4月2日発売号から週刊に変更となり、日曜日ごとに発行されるようになる。

[ii] 倉敷紡績の大原孫三郎が洋画家児島虎次郎に委ねた名画購入による大原家蒐集作品展覧会。児島虎次郎の没後、彼の業績を称えるため大原孫三郎は美術館を建設。児島虎次郎により蒐集された西洋絵画の作品と古代エジプトの芸術品などや、児島虎次郎の作品が展示される大原美術館が誕生した。留学先のヨーロッパから「日本の芸術界のために最も有益」といって名画購入を大原に願い出た児島虎次郎の志が色褪せることなく、この美術館には息づいている。

[iii] 匠秀夫『日本の近代美術と西洋』沖積社、1991、P.31

[iv] 神奈川県立近代美術館『近代日本美術家列伝』美術出版社、1999

[v]  安政3年〜明治40年(1856〜1907) 佐倉藩士の子として江戸に生まれ、国沢新九郎の門下生を経て工部美術学校に入学、イタリア人フォンタネージの指導をうける。後、黒田清輝と並ぶ存在となる。パリ万国博の監査を兼ねてフランス留学を文部省から命ぜられ、明治33年から35年まで渡仏。
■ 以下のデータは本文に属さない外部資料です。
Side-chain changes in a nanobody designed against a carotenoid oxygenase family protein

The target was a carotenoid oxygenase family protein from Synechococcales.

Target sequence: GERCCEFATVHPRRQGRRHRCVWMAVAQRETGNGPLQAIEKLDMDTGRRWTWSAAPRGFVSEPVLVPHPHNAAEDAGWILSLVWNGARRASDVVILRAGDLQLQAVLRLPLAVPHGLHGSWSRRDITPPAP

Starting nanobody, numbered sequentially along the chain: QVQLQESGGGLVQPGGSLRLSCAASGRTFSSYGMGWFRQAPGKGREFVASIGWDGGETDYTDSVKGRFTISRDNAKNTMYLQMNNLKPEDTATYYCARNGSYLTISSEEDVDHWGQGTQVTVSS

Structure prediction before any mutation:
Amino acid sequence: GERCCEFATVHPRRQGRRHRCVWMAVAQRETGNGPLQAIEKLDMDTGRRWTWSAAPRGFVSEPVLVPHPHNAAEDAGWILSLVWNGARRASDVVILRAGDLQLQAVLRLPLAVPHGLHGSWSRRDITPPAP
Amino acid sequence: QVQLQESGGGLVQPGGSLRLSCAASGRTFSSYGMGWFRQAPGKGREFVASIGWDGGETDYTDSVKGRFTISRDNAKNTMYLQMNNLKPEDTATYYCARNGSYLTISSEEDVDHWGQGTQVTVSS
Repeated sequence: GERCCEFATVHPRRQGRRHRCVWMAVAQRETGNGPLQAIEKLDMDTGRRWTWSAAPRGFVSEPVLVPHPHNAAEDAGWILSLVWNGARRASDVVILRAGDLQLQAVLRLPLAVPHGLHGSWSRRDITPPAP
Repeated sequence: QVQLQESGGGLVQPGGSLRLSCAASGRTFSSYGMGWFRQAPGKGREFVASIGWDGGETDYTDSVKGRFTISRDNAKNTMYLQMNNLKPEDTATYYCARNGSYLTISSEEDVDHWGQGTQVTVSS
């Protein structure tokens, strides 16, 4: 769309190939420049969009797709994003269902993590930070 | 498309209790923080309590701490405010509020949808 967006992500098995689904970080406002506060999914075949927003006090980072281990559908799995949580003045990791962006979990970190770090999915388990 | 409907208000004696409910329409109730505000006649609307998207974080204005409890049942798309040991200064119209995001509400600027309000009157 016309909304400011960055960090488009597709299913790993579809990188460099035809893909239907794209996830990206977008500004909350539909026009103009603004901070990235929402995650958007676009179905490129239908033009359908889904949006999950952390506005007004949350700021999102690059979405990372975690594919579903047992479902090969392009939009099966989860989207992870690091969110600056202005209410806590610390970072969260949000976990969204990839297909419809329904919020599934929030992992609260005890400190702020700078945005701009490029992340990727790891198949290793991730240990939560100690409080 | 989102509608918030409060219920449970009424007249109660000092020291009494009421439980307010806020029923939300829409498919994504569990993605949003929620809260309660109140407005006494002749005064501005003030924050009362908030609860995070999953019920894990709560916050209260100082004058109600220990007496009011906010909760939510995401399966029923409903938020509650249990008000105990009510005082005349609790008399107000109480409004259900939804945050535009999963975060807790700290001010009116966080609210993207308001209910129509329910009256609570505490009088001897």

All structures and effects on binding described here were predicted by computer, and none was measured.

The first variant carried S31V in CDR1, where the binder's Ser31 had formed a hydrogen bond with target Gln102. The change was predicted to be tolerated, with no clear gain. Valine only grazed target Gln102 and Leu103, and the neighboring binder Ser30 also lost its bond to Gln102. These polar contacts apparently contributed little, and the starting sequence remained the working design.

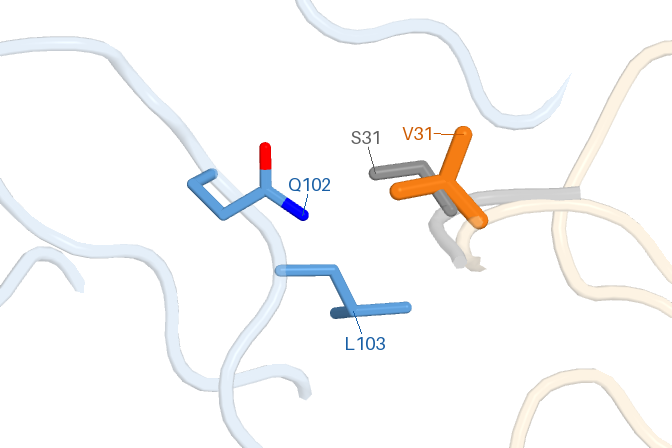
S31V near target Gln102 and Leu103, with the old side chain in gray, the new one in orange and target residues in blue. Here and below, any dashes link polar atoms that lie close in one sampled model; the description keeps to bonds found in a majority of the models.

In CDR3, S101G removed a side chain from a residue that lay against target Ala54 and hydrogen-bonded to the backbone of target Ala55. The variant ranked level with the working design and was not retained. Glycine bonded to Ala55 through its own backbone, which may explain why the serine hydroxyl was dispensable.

滞欧中に中沢岩太博士と「肝胆相照の交わりを結んだ(というのは黒田重太郎の言葉だが)」浅井は、出会った中沢博士から京都高等工芸学校(京都工芸繊維大学の前身)の新設にともない教授就任を懇請され、帰国後すぐ、当時の美術家として最高と考えられていた東京美術学校教授を辞しての京都入りとなった。後、自宅で画塾を開き「聖護院洋画研究所」から「関西美術院」へ発展。これらは京都市立美術専門学校(現在の京都市立芸術大学)の西洋画科新設にも繋がっている。黒田重太郎は浅井忠晩年の内弟子。梅原龍三郎、安井曽太郎も聖護院洋画研究所で学び、津田青楓、里見勝蔵、須田国太郎、向井潤吉、宮本三郎等、関西美術院で学んでいる。